In Yoga, the body is woven in with the breath and vitality (prana), with the mind and memory (manas) ~ none of these are separated out from the other: what we think is as embodied as what we feel. In this way, Yogāsana uses the body as a field of spiritual exploration. We become aware of how the terrors of the world have woven themselves into our tissues, and then āsana and pranayama offer us a method of returning the body to a more integrated response to gravity ~ rather than the distortions our individual histories have placed on them.
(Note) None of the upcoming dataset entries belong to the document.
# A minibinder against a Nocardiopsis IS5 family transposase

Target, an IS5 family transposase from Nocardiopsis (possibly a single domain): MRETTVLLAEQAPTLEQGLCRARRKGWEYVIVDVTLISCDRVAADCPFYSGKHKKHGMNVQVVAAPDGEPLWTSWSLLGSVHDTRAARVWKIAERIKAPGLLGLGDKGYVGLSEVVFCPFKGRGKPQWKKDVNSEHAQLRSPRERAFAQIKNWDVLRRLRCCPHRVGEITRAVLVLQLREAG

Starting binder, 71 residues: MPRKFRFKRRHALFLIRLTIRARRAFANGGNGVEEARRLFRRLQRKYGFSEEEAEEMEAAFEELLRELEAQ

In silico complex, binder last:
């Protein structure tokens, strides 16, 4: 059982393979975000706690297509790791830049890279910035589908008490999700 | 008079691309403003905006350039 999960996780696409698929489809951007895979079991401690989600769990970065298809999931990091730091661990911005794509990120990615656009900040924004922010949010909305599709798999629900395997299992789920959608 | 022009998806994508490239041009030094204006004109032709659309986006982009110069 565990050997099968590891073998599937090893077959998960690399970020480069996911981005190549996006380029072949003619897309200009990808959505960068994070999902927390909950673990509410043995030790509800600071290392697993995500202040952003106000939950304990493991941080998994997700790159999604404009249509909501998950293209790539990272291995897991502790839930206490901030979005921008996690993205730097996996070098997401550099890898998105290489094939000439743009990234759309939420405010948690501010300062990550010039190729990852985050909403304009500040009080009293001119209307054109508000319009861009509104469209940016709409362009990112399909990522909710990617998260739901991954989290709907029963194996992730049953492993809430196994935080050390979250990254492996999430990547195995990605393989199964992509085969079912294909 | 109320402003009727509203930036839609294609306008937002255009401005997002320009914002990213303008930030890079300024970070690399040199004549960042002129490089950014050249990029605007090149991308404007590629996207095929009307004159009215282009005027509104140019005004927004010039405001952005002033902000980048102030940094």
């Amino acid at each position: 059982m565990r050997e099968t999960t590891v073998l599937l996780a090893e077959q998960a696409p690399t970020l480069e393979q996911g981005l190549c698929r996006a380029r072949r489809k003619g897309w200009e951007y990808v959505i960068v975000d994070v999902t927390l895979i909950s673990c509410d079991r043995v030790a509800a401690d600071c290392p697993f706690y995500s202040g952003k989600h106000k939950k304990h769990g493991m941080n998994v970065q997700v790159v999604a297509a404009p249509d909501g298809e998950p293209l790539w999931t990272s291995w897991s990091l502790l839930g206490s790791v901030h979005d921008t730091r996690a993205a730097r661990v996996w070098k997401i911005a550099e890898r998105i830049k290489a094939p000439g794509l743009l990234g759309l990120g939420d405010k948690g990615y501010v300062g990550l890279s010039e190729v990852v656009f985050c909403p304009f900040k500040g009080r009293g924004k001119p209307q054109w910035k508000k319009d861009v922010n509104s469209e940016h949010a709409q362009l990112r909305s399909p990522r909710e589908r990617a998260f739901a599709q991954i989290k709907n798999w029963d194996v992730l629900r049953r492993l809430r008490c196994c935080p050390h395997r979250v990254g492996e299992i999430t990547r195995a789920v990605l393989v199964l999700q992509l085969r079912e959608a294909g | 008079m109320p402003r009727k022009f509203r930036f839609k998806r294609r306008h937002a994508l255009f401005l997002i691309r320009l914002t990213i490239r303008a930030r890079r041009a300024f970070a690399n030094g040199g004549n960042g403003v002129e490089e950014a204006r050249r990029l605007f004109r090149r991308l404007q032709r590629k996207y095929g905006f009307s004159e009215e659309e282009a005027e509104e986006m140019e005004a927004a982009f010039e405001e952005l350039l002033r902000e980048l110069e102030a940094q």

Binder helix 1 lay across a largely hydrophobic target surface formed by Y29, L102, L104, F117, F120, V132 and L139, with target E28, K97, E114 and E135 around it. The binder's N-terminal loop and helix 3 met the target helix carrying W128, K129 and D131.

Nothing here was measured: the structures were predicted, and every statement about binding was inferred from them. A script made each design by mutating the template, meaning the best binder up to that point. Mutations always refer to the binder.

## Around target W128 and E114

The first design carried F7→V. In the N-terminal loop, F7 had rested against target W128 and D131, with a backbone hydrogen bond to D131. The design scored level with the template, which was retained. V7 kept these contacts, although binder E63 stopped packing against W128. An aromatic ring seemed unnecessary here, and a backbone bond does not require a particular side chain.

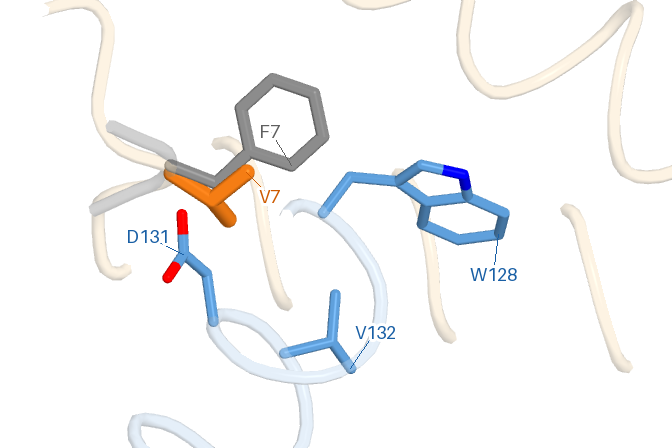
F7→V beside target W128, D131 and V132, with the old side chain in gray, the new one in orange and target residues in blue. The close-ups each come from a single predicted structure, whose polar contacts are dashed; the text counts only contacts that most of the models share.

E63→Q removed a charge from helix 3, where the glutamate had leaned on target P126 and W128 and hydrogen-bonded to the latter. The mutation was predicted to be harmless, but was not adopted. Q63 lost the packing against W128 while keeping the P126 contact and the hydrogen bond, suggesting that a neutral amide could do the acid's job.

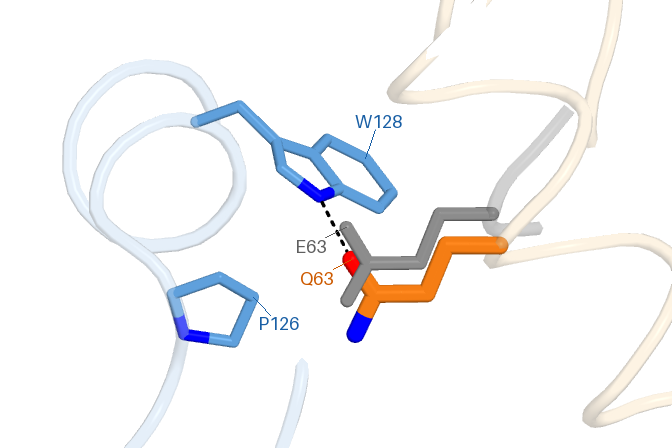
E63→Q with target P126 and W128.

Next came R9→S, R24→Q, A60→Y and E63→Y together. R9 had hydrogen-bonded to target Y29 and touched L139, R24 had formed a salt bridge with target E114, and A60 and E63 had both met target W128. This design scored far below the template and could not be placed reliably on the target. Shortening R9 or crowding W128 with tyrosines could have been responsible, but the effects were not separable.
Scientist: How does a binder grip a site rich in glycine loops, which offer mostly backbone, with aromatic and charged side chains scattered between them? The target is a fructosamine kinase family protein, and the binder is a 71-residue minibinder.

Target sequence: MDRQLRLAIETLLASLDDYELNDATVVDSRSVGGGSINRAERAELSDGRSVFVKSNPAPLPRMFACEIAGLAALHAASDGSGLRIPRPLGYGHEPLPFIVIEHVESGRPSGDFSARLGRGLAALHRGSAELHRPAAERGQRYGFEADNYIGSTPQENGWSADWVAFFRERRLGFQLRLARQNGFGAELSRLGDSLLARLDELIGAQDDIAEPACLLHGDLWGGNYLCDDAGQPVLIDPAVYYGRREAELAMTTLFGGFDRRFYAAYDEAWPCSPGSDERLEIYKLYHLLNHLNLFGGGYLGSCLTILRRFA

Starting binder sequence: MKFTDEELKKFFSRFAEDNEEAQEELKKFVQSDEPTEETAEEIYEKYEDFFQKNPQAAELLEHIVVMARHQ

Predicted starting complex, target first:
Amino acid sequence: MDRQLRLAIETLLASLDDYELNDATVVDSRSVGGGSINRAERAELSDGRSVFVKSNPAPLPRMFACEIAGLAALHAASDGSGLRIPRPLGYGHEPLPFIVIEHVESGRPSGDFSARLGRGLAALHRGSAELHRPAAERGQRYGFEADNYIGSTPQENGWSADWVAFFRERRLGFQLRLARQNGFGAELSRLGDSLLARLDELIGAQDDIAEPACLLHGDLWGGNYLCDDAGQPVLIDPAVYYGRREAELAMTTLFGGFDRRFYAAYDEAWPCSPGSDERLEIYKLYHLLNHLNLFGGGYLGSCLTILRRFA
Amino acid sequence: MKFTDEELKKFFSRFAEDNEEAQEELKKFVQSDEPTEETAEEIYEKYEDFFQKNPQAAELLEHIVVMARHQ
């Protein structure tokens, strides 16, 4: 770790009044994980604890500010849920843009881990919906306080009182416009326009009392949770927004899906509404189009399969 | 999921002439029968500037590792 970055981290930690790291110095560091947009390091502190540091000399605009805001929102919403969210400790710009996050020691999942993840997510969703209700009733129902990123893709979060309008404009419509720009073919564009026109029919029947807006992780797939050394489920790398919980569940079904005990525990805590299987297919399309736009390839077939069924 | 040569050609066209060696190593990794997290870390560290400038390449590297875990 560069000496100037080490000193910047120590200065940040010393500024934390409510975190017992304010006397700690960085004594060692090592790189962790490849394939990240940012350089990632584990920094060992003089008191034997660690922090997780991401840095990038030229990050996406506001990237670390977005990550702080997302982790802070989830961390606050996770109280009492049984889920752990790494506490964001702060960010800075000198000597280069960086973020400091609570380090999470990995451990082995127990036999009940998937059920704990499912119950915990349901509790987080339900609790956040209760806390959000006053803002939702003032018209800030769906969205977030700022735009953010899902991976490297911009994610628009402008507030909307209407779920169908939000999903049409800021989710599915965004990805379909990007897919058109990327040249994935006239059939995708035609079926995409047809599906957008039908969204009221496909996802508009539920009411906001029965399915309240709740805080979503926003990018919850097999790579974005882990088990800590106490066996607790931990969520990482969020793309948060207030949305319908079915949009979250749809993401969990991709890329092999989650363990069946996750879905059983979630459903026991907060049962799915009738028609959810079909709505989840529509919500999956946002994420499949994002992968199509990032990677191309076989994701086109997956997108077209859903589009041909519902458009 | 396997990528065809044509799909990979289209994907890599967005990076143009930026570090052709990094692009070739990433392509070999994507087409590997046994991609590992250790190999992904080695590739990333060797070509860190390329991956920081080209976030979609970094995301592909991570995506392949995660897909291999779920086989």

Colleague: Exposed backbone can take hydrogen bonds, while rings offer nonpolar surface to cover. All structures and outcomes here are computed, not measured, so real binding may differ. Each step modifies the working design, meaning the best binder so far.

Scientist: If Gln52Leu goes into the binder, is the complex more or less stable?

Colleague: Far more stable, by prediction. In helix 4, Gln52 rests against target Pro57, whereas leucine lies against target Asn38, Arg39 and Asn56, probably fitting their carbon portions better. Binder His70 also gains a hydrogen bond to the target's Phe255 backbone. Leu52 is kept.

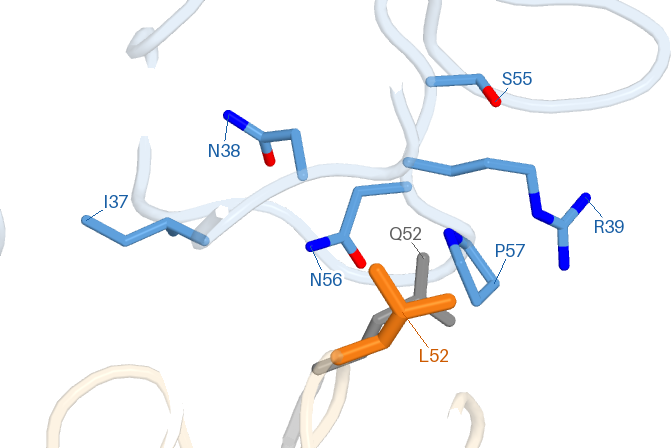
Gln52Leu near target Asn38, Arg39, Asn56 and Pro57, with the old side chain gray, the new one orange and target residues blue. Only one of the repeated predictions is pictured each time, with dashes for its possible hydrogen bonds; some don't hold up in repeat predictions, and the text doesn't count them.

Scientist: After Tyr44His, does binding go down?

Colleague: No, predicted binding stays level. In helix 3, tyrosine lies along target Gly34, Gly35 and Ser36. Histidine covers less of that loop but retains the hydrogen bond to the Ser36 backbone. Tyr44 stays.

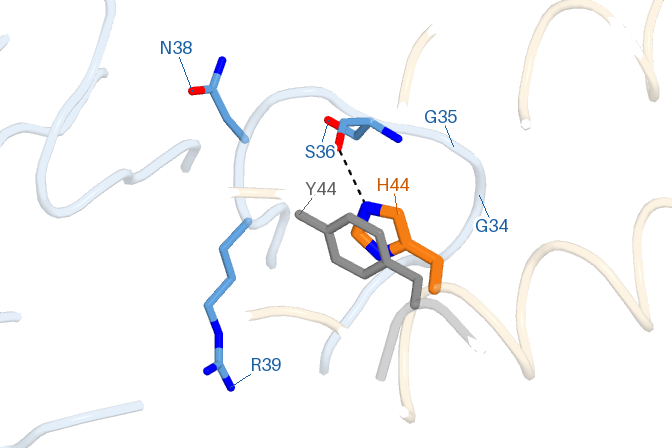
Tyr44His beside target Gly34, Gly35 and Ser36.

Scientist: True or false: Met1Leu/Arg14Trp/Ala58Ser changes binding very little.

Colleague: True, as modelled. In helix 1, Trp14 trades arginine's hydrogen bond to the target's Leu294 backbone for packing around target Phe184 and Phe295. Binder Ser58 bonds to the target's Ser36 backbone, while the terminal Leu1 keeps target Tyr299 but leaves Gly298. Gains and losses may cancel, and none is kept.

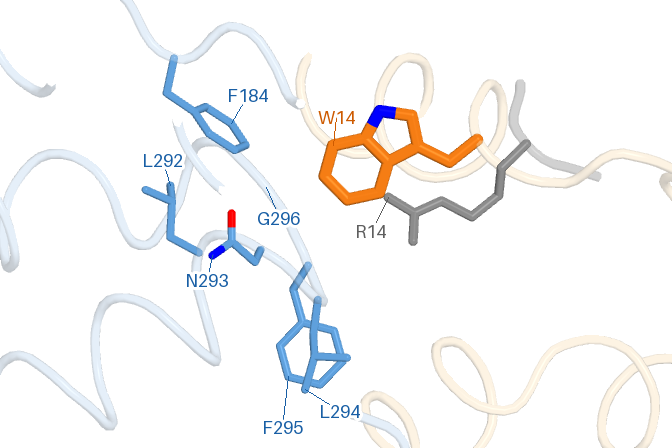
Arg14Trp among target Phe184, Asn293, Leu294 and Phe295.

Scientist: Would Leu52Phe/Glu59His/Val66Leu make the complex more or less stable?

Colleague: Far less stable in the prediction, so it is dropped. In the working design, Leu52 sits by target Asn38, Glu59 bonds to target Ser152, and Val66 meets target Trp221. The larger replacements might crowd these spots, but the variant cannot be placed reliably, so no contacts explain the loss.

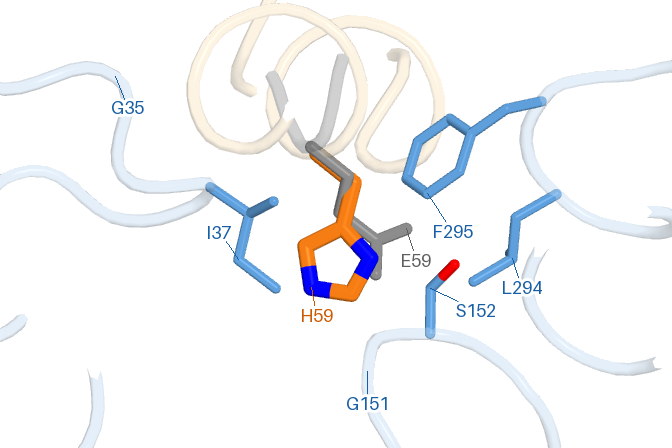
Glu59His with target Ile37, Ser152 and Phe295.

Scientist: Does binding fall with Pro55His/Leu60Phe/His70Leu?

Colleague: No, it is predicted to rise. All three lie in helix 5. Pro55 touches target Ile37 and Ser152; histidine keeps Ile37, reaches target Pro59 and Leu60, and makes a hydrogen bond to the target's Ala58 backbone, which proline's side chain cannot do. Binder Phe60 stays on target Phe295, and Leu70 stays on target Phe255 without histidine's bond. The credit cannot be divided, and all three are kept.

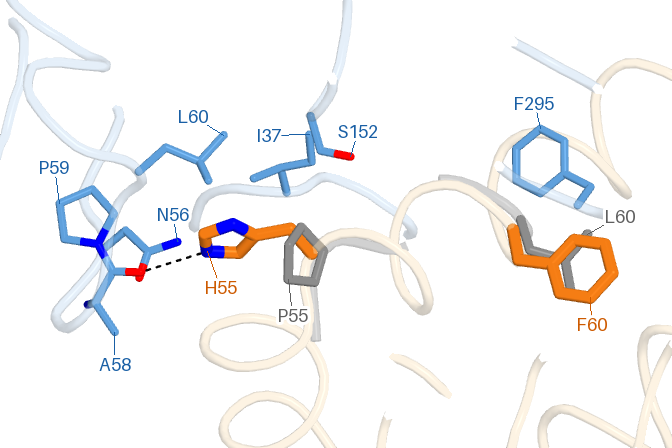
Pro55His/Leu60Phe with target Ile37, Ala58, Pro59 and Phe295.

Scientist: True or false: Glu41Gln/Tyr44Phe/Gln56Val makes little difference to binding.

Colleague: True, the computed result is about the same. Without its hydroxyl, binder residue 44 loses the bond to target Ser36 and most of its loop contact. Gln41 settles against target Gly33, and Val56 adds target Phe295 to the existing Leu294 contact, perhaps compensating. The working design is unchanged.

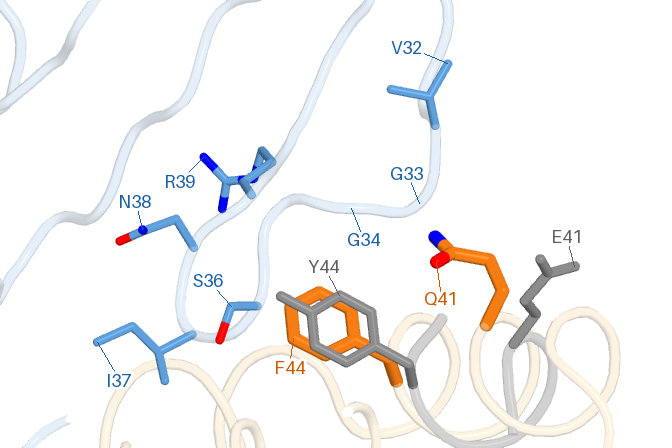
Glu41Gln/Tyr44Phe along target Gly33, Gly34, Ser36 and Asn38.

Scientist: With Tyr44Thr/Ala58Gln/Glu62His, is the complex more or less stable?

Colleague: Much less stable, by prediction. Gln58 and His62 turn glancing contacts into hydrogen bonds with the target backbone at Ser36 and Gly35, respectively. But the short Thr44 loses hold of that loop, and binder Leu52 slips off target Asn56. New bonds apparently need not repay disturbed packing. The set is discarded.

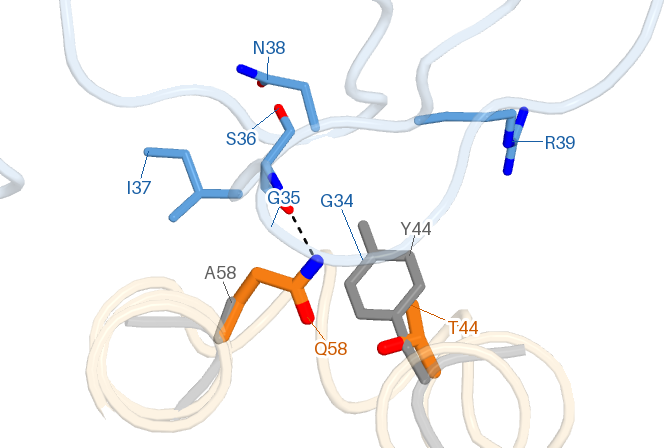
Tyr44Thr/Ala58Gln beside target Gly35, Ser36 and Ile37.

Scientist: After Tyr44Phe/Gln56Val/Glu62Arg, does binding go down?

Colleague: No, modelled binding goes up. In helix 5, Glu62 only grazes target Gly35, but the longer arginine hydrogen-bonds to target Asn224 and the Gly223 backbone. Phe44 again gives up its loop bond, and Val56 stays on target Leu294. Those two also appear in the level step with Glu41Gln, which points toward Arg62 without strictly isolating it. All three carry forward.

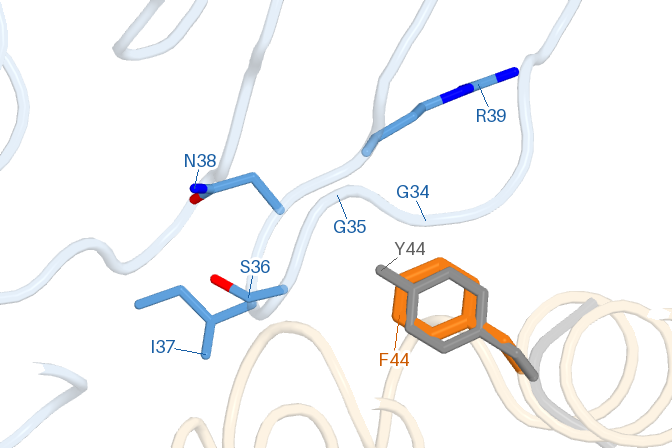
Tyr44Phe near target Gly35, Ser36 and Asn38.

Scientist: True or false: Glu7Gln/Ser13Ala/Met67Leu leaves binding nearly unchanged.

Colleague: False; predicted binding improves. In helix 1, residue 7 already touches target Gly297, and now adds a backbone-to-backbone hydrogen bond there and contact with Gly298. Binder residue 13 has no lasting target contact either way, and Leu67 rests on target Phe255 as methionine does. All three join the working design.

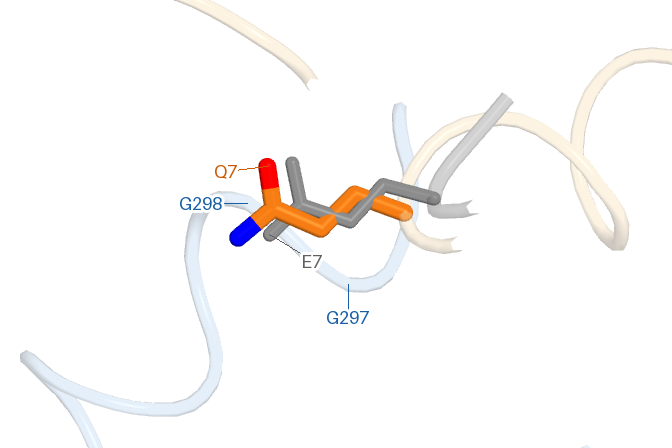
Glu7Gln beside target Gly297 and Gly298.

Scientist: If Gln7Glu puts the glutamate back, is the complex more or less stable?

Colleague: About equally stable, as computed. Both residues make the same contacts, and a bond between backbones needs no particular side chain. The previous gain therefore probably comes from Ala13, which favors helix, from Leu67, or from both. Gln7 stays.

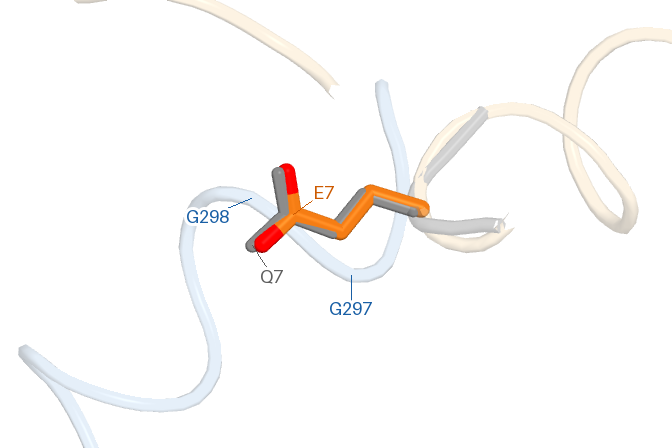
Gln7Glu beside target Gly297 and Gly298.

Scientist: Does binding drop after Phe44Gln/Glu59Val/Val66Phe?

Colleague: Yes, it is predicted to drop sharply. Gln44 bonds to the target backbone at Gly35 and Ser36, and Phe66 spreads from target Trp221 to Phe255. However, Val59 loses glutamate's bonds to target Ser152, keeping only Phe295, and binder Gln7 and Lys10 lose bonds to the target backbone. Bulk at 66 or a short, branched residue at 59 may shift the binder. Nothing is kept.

When we release tensions and traumas of a lifetime, we reconnect with a natural sense of balance and vitality.

 

It is this sense of balance and vitality that we need in our search of Self, and the body is the means of gaining it.

 

As an instrument of the spiritual search, the body is largely ignored in the Abrahamic traditions ~ where it is often presented as something that has to be overcome on the spiritual journey. Not so in Yoga. In Yoga the body is elevated to being a vital part of our search for the True Self.

 

It is not an exaggeration to suggest that Yoga ‘redeems’ the body. We can quite easily walk through life unaware of how we embody history ~ but Yoga calls us to awareness of it. In that awareness we have the balance and strength to walk the next part of the journey: discovering, uncovering, the ghost we created when each of us says ‘I’, in order to reveal the truth of ‘I’.

 

We do not leap over, ignore, nor condemn, the body ~ we use its lessons (which we will explore further in the next blog). The sacred fire teaches us: do not discard anything on this journey, use it all for light.

 

I finish with the words of one of my favourite 12th century Virasaiva poets, Basavanna. When we confine ‘I’ to that mythical creature we have created, we also define the True Self ~ That ~ as ‘other’. Basavanna worshipped Siva as That and defined Siva as ‘the Beloved of the Meeting Rivers’. Here’s his vacana (sacred saying or poem):

 


The rich
Will make temples for Siva.
What shall I,
a poor man,
do?

My legs are the pillars,
My body the shrine.
My head a dome of gold.

Listen, O Beloved of the Meeting Rivers:
Things standing fall away,
Only the moving remain.

 

~ Basavanna

 

Yogins, let’s keep moving.

 

 

References:

 

  1. September blog.
  2. The Katha Upanishad 2:12. Adhyatma means ‘inner being’ or ‘inner Self’.
  3. The Yoga Sūtras of Patañjali: Samādhi Pāda 2.
  4. Body and mind were never separated in Yoga philosophy (as they were in European Renaissance philosophy). The famous Rene Descartes’s utterance: ‘Cogito, ergo sum’ ~ ‘I think therefore I am’ ~ would have been entirely unacceptable to the ancient Yogin, whose utterance was, ‘I am’, an utterance which implied a whole, undivided Reality. Body and mind in Yoga philosophy are part of Prak.ti, the active principle of reality (the other being Puru.a). Prak.ti is composed of the three gu.a-s – rajas (activity), tamas (rest, inertia) and sattva (balance, equanimity).
  5. The Body & Society by Bryan S. Turner, published by Sage Publications, 1996.
  6. Buddhi, in the Samkhya tradition from which Yoga emerged, is the first tattva (element) to emerge from Prakṛti. It comes from the root verb budh = to awaken. When this part of self knows its true nature, it is ‘the awakened’ ~ Buddha.
  7. Ian Stevenson M.D. was Professor of Psychiatry and Director of the Division of Personality Studies at the Health Sciences Centre at the University of Virginia. He and his team did extensive studies on reincarnation that continues to this day. His extraordinary book ‘Where Reincarnation and Biology Intersect’ (published by Praeger, 1997) is a fascinating look at past lives impinging on the biology of present life.